◆ What this task involves ◆
Each image should be skipped while the records are restated word for word.
********************
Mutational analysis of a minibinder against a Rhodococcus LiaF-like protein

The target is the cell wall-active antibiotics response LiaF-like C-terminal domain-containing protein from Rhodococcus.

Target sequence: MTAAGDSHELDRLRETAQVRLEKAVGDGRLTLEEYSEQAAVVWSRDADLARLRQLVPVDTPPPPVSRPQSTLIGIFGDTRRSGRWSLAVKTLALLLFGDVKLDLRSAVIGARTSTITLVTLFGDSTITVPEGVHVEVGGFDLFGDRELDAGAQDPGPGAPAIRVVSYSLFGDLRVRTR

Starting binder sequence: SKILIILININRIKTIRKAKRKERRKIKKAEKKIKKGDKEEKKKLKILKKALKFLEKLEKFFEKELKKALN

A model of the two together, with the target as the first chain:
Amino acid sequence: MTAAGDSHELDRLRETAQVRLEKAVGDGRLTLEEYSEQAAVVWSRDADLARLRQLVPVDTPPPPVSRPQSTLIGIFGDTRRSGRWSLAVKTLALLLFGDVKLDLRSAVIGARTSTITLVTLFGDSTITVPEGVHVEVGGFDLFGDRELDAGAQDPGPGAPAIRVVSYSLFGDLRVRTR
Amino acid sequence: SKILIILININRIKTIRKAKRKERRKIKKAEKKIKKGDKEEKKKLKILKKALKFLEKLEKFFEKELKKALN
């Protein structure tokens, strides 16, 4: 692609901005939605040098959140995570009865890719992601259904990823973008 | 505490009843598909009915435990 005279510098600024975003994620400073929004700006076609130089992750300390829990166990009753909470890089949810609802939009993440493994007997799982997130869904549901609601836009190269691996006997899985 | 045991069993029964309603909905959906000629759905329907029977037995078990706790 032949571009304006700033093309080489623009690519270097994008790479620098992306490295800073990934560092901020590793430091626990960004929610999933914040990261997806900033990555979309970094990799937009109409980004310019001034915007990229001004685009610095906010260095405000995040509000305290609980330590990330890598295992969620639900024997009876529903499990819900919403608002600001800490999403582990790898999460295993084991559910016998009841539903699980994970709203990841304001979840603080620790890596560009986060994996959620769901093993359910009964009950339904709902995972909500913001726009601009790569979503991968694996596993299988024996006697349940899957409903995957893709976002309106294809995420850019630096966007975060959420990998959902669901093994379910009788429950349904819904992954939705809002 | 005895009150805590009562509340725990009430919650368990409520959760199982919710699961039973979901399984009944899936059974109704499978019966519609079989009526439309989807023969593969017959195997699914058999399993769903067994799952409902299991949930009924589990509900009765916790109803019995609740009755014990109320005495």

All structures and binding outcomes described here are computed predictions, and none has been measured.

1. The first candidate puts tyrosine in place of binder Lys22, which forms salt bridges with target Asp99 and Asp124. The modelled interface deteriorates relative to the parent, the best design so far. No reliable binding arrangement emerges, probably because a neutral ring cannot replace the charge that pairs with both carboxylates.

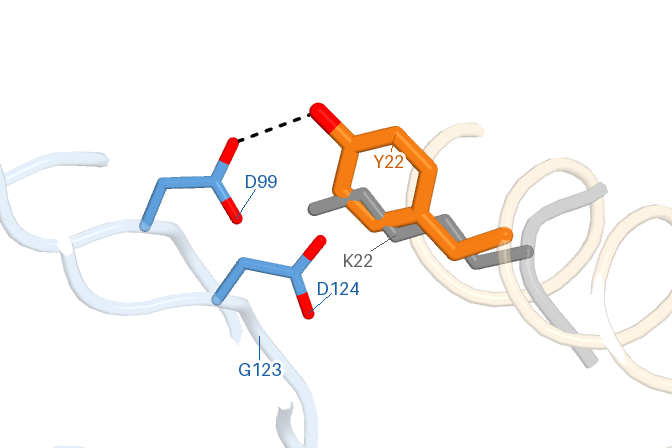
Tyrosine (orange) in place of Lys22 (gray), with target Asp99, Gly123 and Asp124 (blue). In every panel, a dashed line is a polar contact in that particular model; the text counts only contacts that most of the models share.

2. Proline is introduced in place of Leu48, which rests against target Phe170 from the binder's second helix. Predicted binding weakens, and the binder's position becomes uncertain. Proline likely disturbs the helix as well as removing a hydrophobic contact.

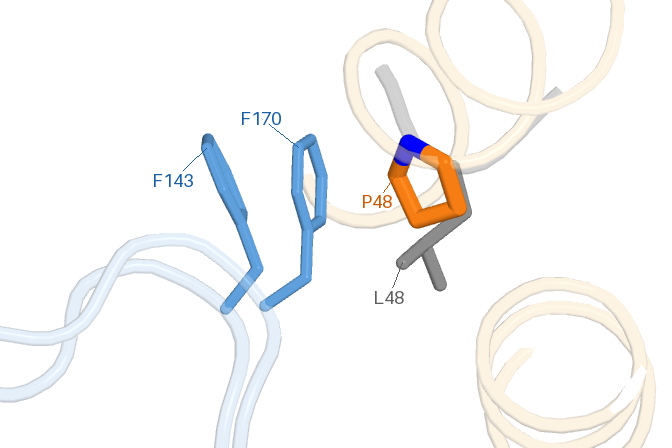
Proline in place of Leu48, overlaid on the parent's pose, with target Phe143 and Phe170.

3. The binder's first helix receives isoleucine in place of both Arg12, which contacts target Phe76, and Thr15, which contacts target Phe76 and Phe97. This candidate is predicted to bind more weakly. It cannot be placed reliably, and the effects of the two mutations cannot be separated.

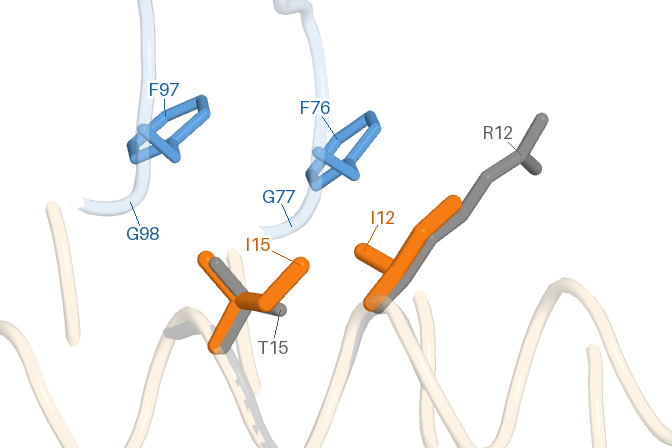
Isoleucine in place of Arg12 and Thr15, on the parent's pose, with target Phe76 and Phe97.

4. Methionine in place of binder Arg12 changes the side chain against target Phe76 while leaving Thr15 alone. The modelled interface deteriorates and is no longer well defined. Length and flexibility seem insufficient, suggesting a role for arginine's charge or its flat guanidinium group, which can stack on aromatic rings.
********************
◆ Problem solution ◆
Mutational analysis of a minibinder against a Rhodococcus LiaF-like protein

The target is the cell wall-active antibiotics response LiaF-like C-terminal domain-containing protein from Rhodococcus.

Target sequence: MTAAGDSHELDRLRETAQVRLEKAVGDGRLTLEEYSEQAAVVWSRDADLARLRQLVPVDTPPPPVSRPQSTLIGIFGDTRRSGRWSLAVKTLALLLFGDVKLDLRSAVIGARTSTITLVTLFGDSTITVPEGVHVEVGGFDLFGDRELDAGAQDPGPGAPAIRVVSYSLFGDLRVRTR

Starting binder sequence: SKILIILININRIKTIRKAKRKERRKIKKAEKKIKKGDKEEKKKLKILKKALKFLEKLEKFFEKELKKALN

A model of the two together, with the target as the first chain:
Amino acid sequence: MTAAGDSHELDRLRETAQVRLEKAVGDGRLTLEEYSEQAAVVWSRDADLARLRQLVPVDTPPPPVSRPQSTLIGIFGDTRRSGRWSLAVKTLALLLFGDVKLDLRSAVIGARTSTITLVTLFGDSTITVPEGVHVEVGGFDLFGDRELDAGAQDPGPGAPAIRVVSYSLFGDLRVRTR
Amino acid sequence: SKILIILININRIKTIRKAKRKERRKIKKAEKKIKKGDKEEKKKLKILKKALKFLEKLEKFFEKELKKALN
């Protein structure tokens, strides 16, 4: 692609901005939605040098959140995570009865890719992601259904990823973008 | 505490009843598909009915435990 005279510098600024975003994620400073929004700006076609130089992750300390829990166990009753909470890089949810609802939009993440493994007997799982997130869904549901609601836009190269691996006997899985 | 045991069993029964309603909905959906000629759905329907029977037995078990706790 032949571009304006700033093309080489623009690519270097994008790479620098992306490295800073990934560092901020590793430091626990960004929610999933914040990261997806900033990555979309970094990799937009109409980004310019001034915007990229001004685009610095906010260095405000995040509000305290609980330590990330890598295992969620639900024997009876529903499990819900919403608002600001800490999403582990790898999460295993084991559910016998009841539903699980994970709203990841304001979840603080620790890596560009986060994996959620769901093993359910009964009950339904709902995972909500913001726009601009790569979503991968694996596993299988024996006697349940899957409903995957893709976002309106294809995420850019630096966007975060959420990998959902669901093994379910009788429950349904819904992954939705809002 | 005895009150805590009562509340725990009430919650368990409520959760199982919710699961039973979901399984009944899936059974109704499978019966519609079989009526439309989807023969593969017959195997699914058999399993769903067994799952409902299991949930009924589990509900009765916790109803019995609740009755014990109320005495």

All structures and binding outcomes described here are computed predictions, and none has been measured.

1. The first candidate puts tyrosine in place of binder Lys22, which forms salt bridges with target Asp99 and Asp124. The modelled interface deteriorates relative to the parent, the best design so far. No reliable binding arrangement emerges, probably because a neutral ring cannot replace the charge that pairs with both carboxylates.

Tyrosine (orange) in place of Lys22 (gray), with target Asp99, Gly123 and Asp124 (blue). In every panel, a dashed line is a polar contact in that particular model; the text counts only contacts that most of the models share.

2. Proline is introduced in place of Leu48, which rests against target Phe170 from the binder's second helix. Predicted binding weakens, and the binder's position becomes uncertain. Proline likely disturbs the helix as well as removing a hydrophobic contact.

Proline in place of Leu48, overlaid on the parent's pose, with target Phe143 and Phe170.

3. The binder's first helix receives isoleucine in place of both Arg12, which contacts target Phe76, and Thr15, which contacts target Phe76 and Phe97. This candidate is predicted to bind more weakly. It cannot be placed reliably, and the effects of the two mutations cannot be separated.

Isoleucine in place of Arg12 and Thr15, on the parent's pose, with target Phe76 and Phe97.

4. Methionine in place of binder Arg12 changes the side chain against target Phe76 while leaving Thr15 alone. The modelled interface deteriorates and is no longer well defined. Length and flexibility seem insufficient, suggesting a role for arginine's charge or its flat guanidinium group, which can stack on aromatic rings.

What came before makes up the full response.